The renouncer must give up anger, greed, delusions, deceit, falsehood and desire. He must observe non-violence, truthfulness, chastity and sharing with others passionately.

He should consider his staff (walking stick) as his friend, and say, "You are my energy and friend to me, you are Indra’s thunderbolt".

===The Paramahamsas===

Prajapati further tells about the Paramahamsa Parivrajaka, the highest class of monks. They are wandering monks who are believed to have attained enlightenment. They remain homeless, sleep and sit only on the ground, live by begging with a bowl made of mud or gourd or wood. During the four months of rainy season, he should reside at one place, and in the balance eight months, he should be a wandering monk on his own.

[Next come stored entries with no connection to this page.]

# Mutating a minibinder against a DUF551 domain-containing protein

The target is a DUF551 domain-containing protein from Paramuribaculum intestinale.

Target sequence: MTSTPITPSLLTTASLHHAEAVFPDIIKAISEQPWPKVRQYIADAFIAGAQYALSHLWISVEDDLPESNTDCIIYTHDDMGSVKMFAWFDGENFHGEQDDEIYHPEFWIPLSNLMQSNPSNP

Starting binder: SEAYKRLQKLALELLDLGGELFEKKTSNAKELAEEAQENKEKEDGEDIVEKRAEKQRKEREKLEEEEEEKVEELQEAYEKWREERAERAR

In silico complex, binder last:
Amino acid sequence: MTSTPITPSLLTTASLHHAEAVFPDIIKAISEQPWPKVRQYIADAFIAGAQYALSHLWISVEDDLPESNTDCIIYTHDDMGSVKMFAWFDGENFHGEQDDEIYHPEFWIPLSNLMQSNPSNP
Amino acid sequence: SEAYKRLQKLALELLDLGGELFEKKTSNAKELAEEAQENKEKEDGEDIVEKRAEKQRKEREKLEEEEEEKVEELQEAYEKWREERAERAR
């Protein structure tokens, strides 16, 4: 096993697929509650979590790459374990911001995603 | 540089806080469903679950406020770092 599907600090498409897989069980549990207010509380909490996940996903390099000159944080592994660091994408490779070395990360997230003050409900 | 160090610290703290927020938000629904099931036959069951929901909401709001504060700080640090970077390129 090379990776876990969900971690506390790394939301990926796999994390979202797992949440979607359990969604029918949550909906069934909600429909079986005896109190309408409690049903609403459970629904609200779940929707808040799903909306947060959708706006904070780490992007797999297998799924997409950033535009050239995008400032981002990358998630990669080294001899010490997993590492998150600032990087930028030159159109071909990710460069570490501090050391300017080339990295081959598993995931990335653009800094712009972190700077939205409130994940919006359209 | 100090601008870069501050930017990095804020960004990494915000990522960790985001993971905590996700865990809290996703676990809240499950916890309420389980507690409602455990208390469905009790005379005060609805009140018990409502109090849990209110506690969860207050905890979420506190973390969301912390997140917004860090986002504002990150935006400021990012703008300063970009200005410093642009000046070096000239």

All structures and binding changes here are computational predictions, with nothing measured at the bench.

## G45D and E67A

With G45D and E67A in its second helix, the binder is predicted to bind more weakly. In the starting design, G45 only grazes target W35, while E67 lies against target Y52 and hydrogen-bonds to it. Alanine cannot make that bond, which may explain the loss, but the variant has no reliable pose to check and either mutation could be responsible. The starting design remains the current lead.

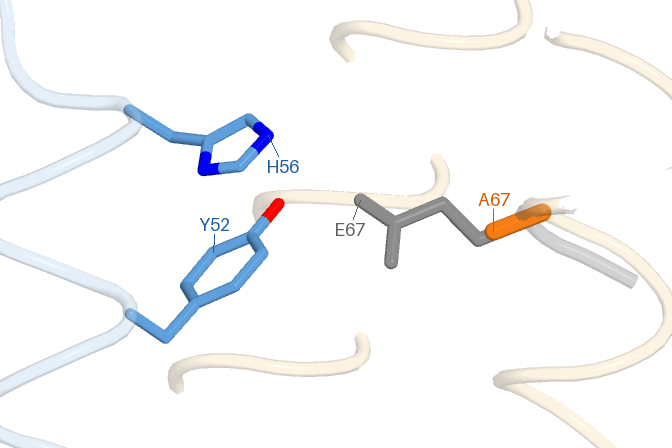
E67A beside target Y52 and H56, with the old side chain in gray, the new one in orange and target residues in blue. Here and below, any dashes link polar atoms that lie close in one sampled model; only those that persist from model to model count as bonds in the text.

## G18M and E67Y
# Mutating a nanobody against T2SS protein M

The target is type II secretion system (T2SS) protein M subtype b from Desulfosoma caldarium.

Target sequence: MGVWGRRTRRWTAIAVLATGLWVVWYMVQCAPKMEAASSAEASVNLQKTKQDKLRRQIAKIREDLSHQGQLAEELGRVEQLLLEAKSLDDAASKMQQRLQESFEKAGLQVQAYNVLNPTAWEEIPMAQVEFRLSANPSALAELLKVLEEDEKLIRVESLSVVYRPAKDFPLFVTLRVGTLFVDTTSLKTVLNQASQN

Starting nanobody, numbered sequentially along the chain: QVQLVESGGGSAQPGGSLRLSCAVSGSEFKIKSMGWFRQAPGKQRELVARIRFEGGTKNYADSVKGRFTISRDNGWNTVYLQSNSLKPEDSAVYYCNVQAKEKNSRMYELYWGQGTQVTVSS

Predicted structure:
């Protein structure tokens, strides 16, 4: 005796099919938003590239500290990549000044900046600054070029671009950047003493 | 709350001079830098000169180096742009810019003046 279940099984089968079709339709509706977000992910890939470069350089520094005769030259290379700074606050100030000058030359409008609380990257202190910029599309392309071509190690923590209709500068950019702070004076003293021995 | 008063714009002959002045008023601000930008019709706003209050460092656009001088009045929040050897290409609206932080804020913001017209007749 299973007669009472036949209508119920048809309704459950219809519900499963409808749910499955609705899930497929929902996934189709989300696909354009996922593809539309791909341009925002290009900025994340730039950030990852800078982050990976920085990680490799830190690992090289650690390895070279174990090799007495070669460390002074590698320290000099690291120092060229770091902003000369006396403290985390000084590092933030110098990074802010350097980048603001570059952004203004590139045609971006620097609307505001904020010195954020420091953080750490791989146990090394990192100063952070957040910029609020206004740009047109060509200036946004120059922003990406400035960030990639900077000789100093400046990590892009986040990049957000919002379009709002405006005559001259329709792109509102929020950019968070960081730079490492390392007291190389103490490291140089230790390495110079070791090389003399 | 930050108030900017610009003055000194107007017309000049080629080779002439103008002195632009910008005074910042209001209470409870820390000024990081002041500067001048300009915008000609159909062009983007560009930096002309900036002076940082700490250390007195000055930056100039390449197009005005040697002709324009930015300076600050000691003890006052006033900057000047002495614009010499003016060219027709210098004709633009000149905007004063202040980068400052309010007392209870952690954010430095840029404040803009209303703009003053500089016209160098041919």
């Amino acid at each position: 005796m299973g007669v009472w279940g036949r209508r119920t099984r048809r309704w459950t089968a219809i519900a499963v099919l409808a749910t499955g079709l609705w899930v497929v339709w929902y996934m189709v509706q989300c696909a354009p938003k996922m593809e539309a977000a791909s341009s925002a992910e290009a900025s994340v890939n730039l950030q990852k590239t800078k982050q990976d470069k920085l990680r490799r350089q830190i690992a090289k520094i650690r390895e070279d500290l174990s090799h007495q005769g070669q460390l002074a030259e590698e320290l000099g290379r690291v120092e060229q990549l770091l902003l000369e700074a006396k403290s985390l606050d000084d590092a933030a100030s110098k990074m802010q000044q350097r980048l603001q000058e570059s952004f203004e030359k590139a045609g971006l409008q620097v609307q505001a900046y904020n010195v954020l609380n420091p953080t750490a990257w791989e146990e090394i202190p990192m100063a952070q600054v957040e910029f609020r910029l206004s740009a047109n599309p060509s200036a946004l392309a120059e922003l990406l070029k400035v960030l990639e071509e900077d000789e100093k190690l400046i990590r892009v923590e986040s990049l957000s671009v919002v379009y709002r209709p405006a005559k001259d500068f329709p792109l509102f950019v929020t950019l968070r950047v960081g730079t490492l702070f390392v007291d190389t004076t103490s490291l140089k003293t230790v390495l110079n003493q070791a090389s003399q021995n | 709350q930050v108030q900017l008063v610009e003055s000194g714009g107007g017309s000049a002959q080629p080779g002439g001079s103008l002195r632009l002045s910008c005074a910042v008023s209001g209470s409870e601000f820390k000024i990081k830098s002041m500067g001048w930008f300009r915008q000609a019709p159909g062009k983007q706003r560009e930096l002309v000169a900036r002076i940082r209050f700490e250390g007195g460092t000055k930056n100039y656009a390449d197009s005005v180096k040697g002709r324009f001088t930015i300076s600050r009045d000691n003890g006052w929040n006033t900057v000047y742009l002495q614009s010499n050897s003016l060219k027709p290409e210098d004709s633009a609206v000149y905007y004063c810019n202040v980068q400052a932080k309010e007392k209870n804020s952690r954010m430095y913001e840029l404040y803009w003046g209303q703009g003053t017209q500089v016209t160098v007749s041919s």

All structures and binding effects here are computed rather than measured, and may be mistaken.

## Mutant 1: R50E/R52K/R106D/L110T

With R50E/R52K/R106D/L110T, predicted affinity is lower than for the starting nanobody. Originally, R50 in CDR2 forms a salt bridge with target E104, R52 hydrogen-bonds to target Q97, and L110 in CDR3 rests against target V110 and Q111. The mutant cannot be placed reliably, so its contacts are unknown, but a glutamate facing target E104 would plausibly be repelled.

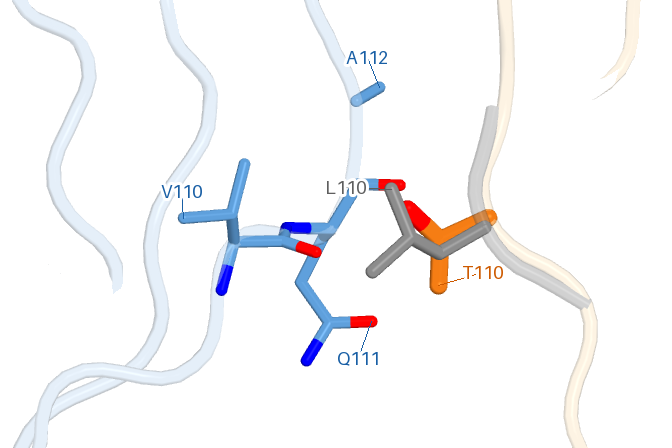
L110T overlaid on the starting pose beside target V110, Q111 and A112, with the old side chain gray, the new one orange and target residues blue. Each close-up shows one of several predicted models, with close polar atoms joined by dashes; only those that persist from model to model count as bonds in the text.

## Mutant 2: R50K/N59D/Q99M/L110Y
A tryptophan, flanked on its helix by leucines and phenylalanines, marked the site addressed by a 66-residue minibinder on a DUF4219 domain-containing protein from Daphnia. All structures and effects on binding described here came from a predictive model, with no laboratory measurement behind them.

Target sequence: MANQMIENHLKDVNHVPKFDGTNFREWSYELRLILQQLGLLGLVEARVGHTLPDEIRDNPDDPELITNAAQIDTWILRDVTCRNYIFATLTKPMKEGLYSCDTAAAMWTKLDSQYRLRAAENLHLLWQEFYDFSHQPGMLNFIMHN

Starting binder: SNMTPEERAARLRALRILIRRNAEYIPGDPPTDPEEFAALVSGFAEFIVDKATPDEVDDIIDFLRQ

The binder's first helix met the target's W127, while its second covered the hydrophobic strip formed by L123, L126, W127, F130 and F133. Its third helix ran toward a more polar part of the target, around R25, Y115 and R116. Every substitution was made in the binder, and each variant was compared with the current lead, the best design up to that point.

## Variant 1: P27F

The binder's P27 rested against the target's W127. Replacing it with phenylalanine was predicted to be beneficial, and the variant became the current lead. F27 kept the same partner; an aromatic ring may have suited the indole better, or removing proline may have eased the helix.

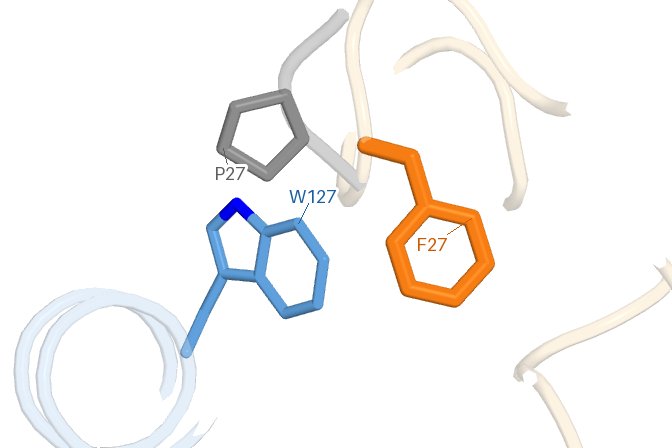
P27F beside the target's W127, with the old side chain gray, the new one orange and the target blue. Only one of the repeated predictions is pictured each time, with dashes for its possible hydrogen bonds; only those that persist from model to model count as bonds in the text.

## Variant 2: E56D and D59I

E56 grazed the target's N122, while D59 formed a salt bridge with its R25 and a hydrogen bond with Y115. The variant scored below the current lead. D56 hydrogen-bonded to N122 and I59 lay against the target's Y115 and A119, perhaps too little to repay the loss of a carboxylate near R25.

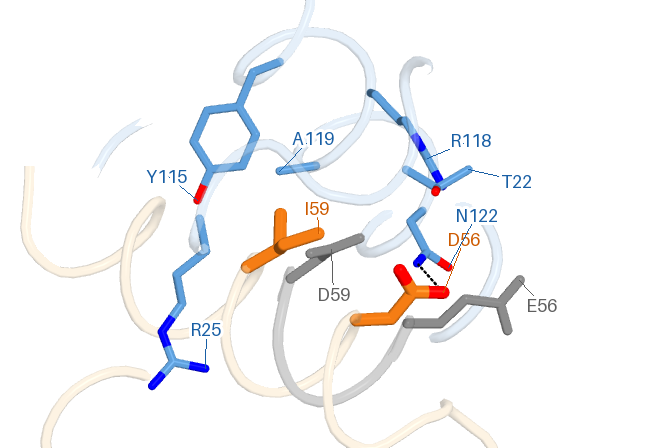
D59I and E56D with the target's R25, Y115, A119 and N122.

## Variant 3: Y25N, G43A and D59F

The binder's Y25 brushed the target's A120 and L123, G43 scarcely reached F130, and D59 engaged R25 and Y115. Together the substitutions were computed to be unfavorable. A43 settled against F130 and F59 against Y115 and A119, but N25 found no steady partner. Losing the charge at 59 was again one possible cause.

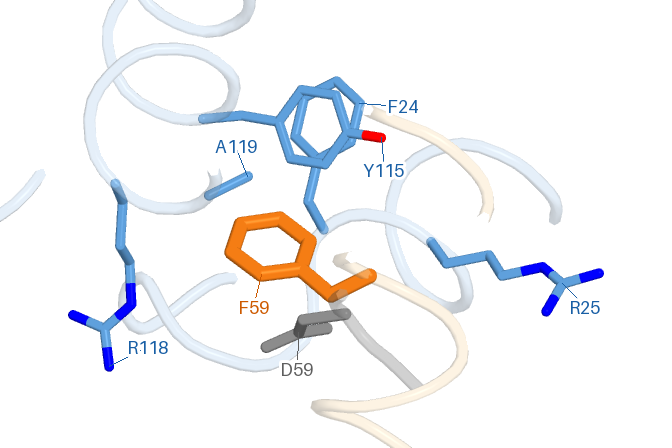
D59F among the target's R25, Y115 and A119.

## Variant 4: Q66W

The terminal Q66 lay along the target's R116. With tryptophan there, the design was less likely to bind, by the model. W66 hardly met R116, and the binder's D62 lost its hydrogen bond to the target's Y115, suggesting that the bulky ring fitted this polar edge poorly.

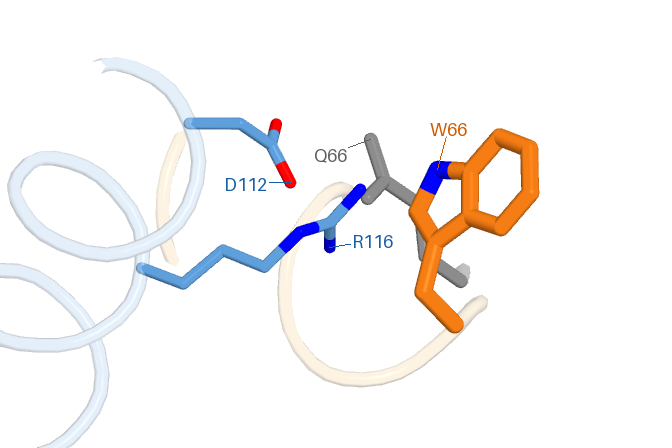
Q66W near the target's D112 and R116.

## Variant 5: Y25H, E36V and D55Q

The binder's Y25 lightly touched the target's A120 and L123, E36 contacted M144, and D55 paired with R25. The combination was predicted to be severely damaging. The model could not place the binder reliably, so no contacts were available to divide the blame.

After grasping the meaning of the Vedas, before or after the sacred thread ceremony, the renouncer leaves his father, mother, wife, family and friends, his work and gives up the sacred thread and fire sacrifices as well as all material objects. He should go to a village only with intent to beg for food, with his belly as his bowl, and eat only what he gains as alms.

The word Om should be his Upanishad.

Ultimately, he abandons his Palasa, Bilva, Udumbara staff, his deerskin, his girdle, his string. He who knows this (hymn from Rigveda 1.22.20-1.22.21), conquers:

And the highest step of Vishnu
The sages always see
Like an eye stretched across the sky
That highest step of Vishnu
The wise men ever vigilant,
Light up with joyous praise.

— Aruni Upanishad, Chapter 5, Translated by Patrick Olivelle,

This is what Vedas teach, this is the teaching on liberation, states the Aruneya Upanishad.